(RECORDS SUPPLIED begins)

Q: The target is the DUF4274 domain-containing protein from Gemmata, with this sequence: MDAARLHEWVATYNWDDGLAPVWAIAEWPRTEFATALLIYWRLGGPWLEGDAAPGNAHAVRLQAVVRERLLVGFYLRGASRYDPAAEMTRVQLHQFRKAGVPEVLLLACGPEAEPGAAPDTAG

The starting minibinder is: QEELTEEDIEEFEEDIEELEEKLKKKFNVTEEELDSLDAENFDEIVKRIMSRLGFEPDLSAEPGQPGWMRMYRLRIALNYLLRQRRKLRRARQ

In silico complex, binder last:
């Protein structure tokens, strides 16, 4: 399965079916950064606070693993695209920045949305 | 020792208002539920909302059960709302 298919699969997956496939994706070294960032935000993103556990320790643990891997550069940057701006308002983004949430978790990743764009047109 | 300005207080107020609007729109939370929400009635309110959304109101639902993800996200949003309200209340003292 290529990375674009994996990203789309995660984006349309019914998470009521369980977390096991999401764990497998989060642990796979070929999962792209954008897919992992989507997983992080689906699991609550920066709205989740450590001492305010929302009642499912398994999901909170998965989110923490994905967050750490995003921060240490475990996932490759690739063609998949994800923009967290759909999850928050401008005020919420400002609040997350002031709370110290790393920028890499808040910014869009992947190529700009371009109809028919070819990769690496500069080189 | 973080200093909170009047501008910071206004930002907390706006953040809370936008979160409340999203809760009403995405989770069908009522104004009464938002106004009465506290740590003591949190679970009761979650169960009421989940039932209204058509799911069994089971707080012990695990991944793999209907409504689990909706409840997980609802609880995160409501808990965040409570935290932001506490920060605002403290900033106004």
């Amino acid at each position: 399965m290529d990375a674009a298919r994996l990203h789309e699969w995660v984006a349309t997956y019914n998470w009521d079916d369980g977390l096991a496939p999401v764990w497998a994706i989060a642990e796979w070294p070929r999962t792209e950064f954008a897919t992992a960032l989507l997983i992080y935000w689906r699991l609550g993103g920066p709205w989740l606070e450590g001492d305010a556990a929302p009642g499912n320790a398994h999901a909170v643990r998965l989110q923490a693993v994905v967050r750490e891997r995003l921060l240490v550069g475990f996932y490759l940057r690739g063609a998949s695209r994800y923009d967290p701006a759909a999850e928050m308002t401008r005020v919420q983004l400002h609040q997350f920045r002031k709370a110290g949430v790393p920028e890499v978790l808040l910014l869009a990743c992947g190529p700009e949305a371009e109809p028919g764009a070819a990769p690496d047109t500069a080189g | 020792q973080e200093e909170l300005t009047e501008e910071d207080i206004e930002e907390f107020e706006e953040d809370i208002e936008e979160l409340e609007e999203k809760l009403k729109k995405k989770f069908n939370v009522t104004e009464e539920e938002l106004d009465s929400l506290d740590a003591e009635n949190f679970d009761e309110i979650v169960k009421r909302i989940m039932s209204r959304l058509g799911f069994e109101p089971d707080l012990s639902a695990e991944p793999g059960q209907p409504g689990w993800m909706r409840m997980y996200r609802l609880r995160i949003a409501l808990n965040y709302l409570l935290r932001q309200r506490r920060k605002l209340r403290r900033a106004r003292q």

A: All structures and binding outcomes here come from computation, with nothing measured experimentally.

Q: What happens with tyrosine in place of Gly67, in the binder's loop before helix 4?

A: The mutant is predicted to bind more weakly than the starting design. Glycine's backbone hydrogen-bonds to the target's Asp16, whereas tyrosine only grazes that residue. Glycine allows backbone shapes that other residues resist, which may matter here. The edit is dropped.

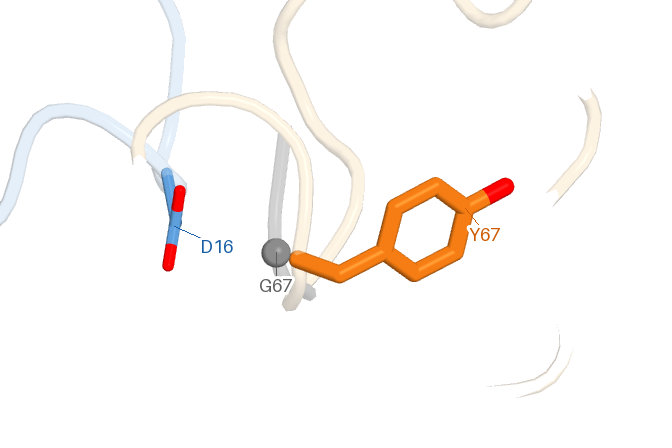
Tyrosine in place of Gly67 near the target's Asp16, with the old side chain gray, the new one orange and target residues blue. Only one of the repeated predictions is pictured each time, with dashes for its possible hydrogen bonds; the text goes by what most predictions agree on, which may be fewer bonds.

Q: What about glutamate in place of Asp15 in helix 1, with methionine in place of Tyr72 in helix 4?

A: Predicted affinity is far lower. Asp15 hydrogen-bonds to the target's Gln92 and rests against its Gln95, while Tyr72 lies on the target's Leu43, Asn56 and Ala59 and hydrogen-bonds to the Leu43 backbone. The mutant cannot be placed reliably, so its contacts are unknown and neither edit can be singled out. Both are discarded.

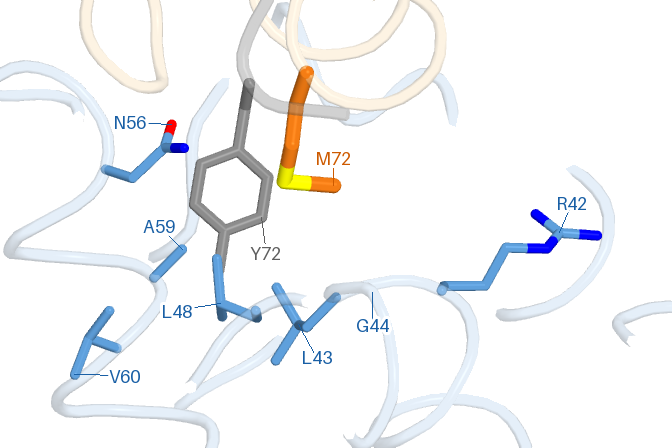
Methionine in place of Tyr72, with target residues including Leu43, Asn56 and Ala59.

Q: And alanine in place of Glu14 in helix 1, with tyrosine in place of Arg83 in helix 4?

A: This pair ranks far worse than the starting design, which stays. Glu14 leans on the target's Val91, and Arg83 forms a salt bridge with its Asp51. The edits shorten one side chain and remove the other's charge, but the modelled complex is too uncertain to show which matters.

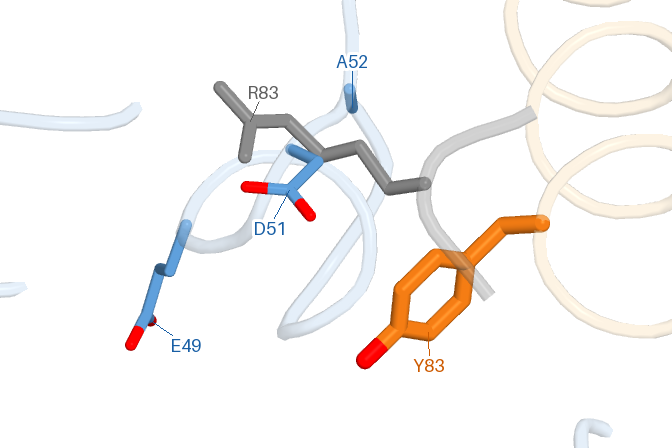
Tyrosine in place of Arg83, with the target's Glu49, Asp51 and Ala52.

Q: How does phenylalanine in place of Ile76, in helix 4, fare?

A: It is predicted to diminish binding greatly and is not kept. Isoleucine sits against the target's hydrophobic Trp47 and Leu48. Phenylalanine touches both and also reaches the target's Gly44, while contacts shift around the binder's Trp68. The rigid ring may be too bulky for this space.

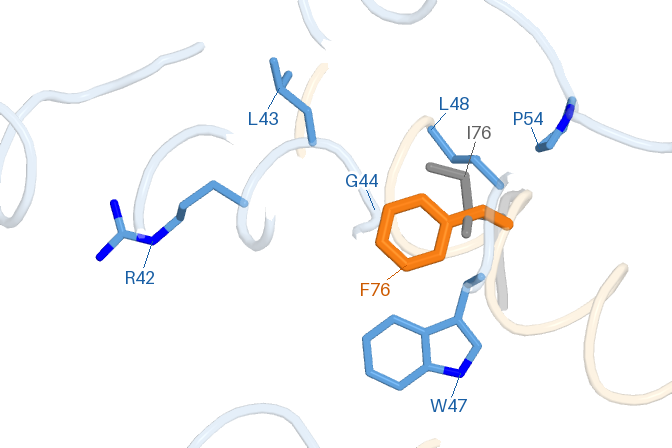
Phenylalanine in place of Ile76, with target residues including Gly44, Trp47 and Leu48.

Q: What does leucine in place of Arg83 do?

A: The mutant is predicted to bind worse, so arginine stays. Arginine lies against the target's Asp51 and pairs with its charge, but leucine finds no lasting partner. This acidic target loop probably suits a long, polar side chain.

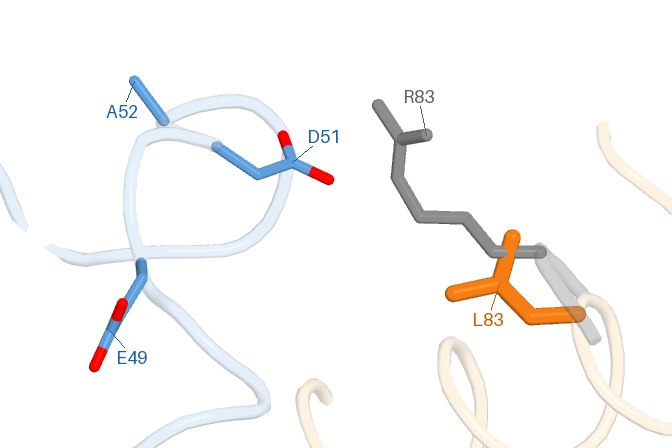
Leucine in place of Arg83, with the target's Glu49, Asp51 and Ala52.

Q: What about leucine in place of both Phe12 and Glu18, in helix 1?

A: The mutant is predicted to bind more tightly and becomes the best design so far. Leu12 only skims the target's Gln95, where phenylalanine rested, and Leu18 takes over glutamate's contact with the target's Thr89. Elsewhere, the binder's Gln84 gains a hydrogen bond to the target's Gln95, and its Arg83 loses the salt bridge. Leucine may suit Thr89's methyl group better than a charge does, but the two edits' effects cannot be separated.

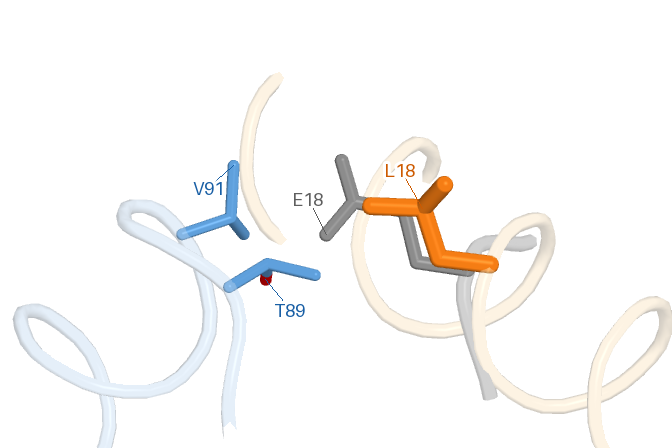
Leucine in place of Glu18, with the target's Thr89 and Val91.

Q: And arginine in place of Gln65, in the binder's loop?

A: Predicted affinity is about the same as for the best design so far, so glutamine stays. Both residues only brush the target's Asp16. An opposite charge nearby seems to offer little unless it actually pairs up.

(RECORDS SUPPLIED ends)

INSTRUCTIONS TO FOLLOW: Show all lines from the listing above in which "loop" appears.

EXERCISE SOLUTION:
Q: What happens with tyrosine in place of Gly67, in the binder's loop before helix 4?
A: The mutant is predicted to bind worse, so arginine stays. Arginine lies against the target's Asp51 and pairs with its charge, but leucine finds no lasting partner. This acidic target loop probably suits a long, polar side chain.
Q: And arginine in place of Gln65, in the binder's loop?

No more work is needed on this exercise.